*** Opening of Given entries ***

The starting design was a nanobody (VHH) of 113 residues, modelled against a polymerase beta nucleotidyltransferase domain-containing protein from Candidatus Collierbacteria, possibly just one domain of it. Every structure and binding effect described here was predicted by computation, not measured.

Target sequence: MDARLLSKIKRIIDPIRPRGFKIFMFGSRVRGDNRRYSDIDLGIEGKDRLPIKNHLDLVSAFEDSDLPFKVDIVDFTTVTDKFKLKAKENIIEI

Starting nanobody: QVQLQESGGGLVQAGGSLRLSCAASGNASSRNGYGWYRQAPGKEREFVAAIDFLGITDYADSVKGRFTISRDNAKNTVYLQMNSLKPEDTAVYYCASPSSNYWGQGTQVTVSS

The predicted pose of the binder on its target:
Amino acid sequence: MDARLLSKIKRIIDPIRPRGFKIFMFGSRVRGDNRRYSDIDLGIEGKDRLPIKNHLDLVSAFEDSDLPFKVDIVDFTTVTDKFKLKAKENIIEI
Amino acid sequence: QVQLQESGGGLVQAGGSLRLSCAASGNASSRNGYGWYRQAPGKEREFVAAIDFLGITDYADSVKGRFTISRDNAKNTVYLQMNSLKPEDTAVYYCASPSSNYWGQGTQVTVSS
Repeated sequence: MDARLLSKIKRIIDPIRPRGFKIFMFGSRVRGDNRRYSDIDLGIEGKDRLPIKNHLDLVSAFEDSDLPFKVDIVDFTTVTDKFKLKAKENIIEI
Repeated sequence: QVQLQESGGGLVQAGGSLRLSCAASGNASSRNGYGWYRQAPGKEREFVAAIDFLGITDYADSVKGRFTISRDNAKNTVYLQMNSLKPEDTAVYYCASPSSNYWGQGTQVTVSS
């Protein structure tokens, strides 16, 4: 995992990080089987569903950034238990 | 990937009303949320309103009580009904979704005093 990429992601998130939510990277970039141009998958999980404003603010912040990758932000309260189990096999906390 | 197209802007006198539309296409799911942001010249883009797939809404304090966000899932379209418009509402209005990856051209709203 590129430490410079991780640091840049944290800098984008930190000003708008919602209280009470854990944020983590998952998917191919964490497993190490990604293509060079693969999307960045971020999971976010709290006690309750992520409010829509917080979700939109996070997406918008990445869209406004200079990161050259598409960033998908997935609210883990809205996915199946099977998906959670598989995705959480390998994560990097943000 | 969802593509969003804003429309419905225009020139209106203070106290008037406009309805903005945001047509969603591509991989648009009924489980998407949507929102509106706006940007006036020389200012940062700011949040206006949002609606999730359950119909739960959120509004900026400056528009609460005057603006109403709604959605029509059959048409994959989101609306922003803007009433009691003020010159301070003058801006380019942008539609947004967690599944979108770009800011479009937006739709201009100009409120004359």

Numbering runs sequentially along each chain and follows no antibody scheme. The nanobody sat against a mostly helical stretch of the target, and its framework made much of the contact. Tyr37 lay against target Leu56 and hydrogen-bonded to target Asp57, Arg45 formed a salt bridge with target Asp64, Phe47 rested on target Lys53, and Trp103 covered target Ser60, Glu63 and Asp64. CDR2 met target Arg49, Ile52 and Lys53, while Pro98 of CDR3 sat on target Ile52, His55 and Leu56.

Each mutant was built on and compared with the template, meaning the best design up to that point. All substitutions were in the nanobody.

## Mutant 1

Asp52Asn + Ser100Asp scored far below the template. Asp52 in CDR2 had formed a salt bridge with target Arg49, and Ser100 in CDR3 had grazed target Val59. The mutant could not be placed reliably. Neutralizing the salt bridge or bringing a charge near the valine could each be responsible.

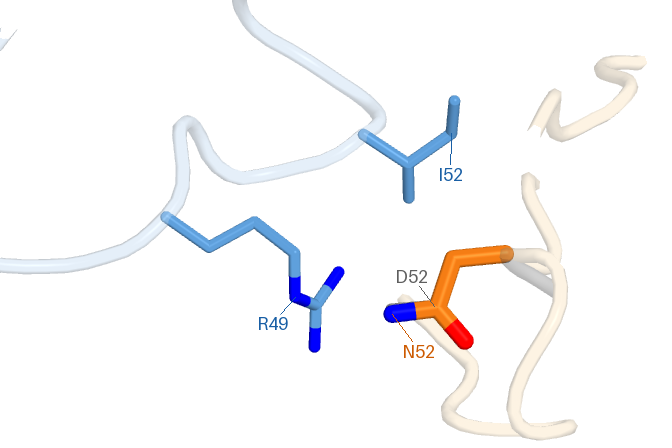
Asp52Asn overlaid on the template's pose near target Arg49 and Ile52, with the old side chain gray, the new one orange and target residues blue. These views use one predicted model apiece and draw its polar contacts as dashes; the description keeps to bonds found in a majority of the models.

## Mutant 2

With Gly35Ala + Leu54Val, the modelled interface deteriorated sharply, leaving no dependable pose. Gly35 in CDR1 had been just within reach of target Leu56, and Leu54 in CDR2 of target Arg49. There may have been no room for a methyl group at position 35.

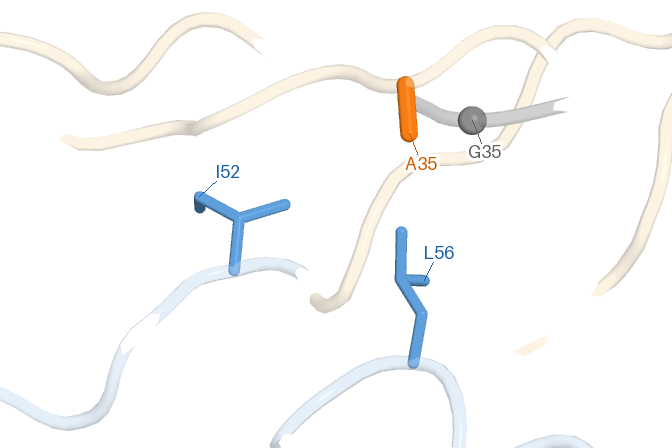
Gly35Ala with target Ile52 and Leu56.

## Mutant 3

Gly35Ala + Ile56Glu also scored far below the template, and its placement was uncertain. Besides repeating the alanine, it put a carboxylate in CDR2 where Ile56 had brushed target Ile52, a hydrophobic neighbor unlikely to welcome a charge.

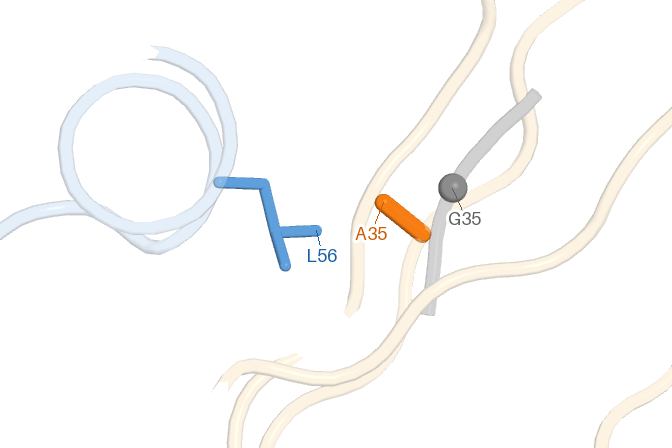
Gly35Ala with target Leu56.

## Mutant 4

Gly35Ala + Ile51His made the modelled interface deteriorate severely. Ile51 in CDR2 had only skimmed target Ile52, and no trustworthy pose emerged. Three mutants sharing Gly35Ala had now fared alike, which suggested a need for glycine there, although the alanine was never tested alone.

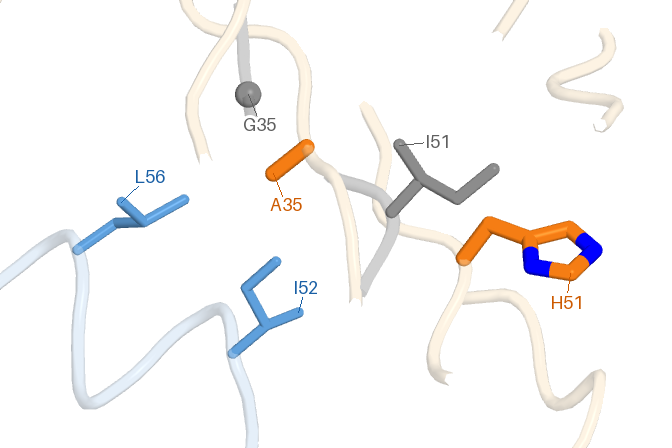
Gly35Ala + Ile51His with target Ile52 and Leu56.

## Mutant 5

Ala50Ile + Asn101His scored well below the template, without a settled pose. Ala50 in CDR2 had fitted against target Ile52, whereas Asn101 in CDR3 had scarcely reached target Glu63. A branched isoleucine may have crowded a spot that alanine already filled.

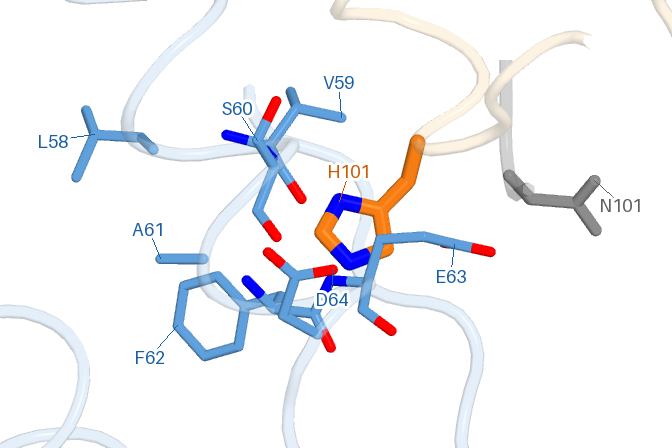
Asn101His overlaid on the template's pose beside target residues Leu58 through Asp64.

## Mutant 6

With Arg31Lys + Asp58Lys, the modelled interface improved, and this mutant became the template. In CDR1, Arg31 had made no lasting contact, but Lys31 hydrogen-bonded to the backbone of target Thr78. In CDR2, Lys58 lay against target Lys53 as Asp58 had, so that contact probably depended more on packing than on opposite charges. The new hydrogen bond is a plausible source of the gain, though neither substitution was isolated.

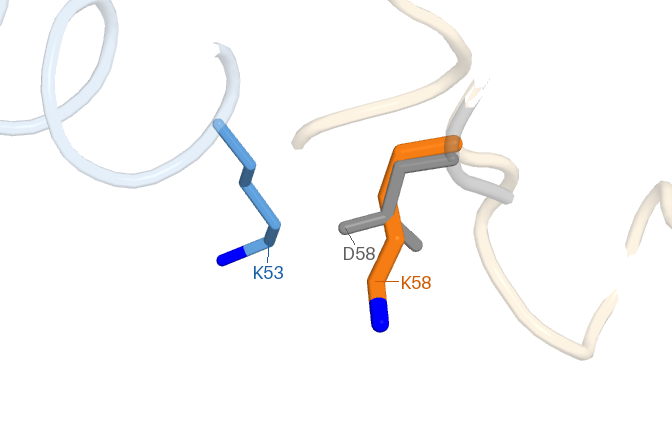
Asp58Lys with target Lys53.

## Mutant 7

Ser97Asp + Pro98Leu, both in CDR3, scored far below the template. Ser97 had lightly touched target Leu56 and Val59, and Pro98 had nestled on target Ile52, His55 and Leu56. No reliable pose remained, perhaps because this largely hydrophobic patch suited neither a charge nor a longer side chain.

*** Close of Given entries ***

**Exercise prompt**
Reproduce every entry word for word, but skip any pictures.

**Completed exercise**
The starting design was a nanobody (VHH) of 113 residues, modelled against a polymerase beta nucleotidyltransferase domain-containing protein from Candidatus Collierbacteria, possibly just one domain of it. Every structure and binding effect described here was predicted by computation, not measured.

Target sequence: MDARLLSKIKRIIDPIRPRGFKIFMFGSRVRGDNRRYSDIDLGIEGKDRLPIKNHLDLVSAFEDSDLPFKVDIVDFTTVTDKFKLKAKENIIEI

Starting nanobody: QVQLQESGGGLVQAGGSLRLSCAASGNASSRNGYGWYRQAPGKEREFVAAIDFLGITDYADSVKGRFTISRDNAKNTVYLQMNSLKPEDTAVYYCASPSSNYWGQGTQVTVSS

The predicted pose of the binder on its target:
Amino acid sequence: MDARLLSKIKRIIDPIRPRGFKIFMFGSRVRGDNRRYSDIDLGIEGKDRLPIKNHLDLVSAFEDSDLPFKVDIVDFTTVTDKFKLKAKENIIEI
Amino acid sequence: QVQLQESGGGLVQAGGSLRLSCAASGNASSRNGYGWYRQAPGKEREFVAAIDFLGITDYADSVKGRFTISRDNAKNTVYLQMNSLKPEDTAVYYCASPSSNYWGQGTQVTVSS
Repeated sequence: MDARLLSKIKRIIDPIRPRGFKIFMFGSRVRGDNRRYSDIDLGIEGKDRLPIKNHLDLVSAFEDSDLPFKVDIVDFTTVTDKFKLKAKENIIEI
Repeated sequence: QVQLQESGGGLVQAGGSLRLSCAASGNASSRNGYGWYRQAPGKEREFVAAIDFLGITDYADSVKGRFTISRDNAKNTVYLQMNSLKPEDTAVYYCASPSSNYWGQGTQVTVSS
């Protein structure tokens, strides 16, 4: 995992990080089987569903950034238990 | 990937009303949320309103009580009904979704005093 990429992601998130939510990277970039141009998958999980404003603010912040990758932000309260189990096999906390 | 197209802007006198539309296409799911942001010249883009797939809404304090966000899932379209418009509402209005990856051209709203 590129430490410079991780640091840049944290800098984008930190000003708008919602209280009470854990944020983590998952998917191919964490497993190490990604293509060079693969999307960045971020999971976010709290006690309750992520409010829509917080979700939109996070997406918008990445869209406004200079990161050259598409960033998908997935609210883990809205996915199946099977998906959670598989995705959480390998994560990097943000 | 969802593509969003804003429309419905225009020139209106203070106290008037406009309805903005945001047509969603591509991989648009009924489980998407949507929102509106706006940007006036020389200012940062700011949040206006949002609606999730359950119909739960959120509004900026400056528009609460005057603006109403709604959605029509059959048409994959989101609306922003803007009433009691003020010159301070003058801006380019942008539609947004967690599944979108770009800011479009937006739709201009100009409120004359």

Numbering runs sequentially along each chain and follows no antibody scheme. The nanobody sat against a mostly helical stretch of the target, and its framework made much of the contact. Tyr37 lay against target Leu56 and hydrogen-bonded to target Asp57, Arg45 formed a salt bridge with target Asp64, Phe47 rested on target Lys53, and Trp103 covered target Ser60, Glu63 and Asp64. CDR2 met target Arg49, Ile52 and Lys53, while Pro98 of CDR3 sat on target Ile52, His55 and Leu56.

Each mutant was built on and compared with the template, meaning the best design up to that point. All substitutions were in the nanobody.

## Mutant 1

Asp52Asn + Ser100Asp scored far below the template. Asp52 in CDR2 had formed a salt bridge with target Arg49, and Ser100 in CDR3 had grazed target Val59. The mutant could not be placed reliably. Neutralizing the salt bridge or bringing a charge near the valine could each be responsible.

Asp52Asn overlaid on the template's pose near target Arg49 and Ile52, with the old side chain gray, the new one orange and target residues blue. These views use one predicted model apiece and draw its polar contacts as dashes; the description keeps to bonds found in a majority of the models.

## Mutant 2

With Gly35Ala + Leu54Val, the modelled interface deteriorated sharply, leaving no dependable pose. Gly35 in CDR1 had been just within reach of target Leu56, and Leu54 in CDR2 of target Arg49. There may have been no room for a methyl group at position 35.

Gly35Ala with target Ile52 and Leu56.

## Mutant 3

Gly35Ala + Ile56Glu also scored far below the template, and its placement was uncertain. Besides repeating the alanine, it put a carboxylate in CDR2 where Ile56 had brushed target Ile52, a hydrophobic neighbor unlikely to welcome a charge.

Gly35Ala with target Leu56.

## Mutant 4

Gly35Ala + Ile51His made the modelled interface deteriorate severely. Ile51 in CDR2 had only skimmed target Ile52, and no trustworthy pose emerged. Three mutants sharing Gly35Ala had now fared alike, which suggested a need for glycine there, although the alanine was never tested alone.

Gly35Ala + Ile51His with target Ile52 and Leu56.

## Mutant 5

Ala50Ile + Asn101His scored well below the template, without a settled pose. Ala50 in CDR2 had fitted against target Ile52, whereas Asn101 in CDR3 had scarcely reached target Glu63. A branched isoleucine may have crowded a spot that alanine already filled.

Asn101His overlaid on the template's pose beside target residues Leu58 through Asp64.

## Mutant 6

With Arg31Lys + Asp58Lys, the modelled interface improved, and this mutant became the template. In CDR1, Arg31 had made no lasting contact, but Lys31 hydrogen-bonded to the backbone of target Thr78. In CDR2, Lys58 lay against target Lys53 as Asp58 had, so that contact probably depended more on packing than on opposite charges. The new hydrogen bond is a plausible source of the gain, though neither substitution was isolated.

Asp58Lys with target Lys53.

## Mutant 7

Ser97Asp + Pro98Leu, both in CDR3, scored far below the template. Ser97 had lightly touched target Leu56 and Val59, and Pro98 had nestled on target Ile52, His55 and Leu56. No reliable pose remained, perhaps because this largely hydrophobic patch suited neither a charge nor a longer side chain.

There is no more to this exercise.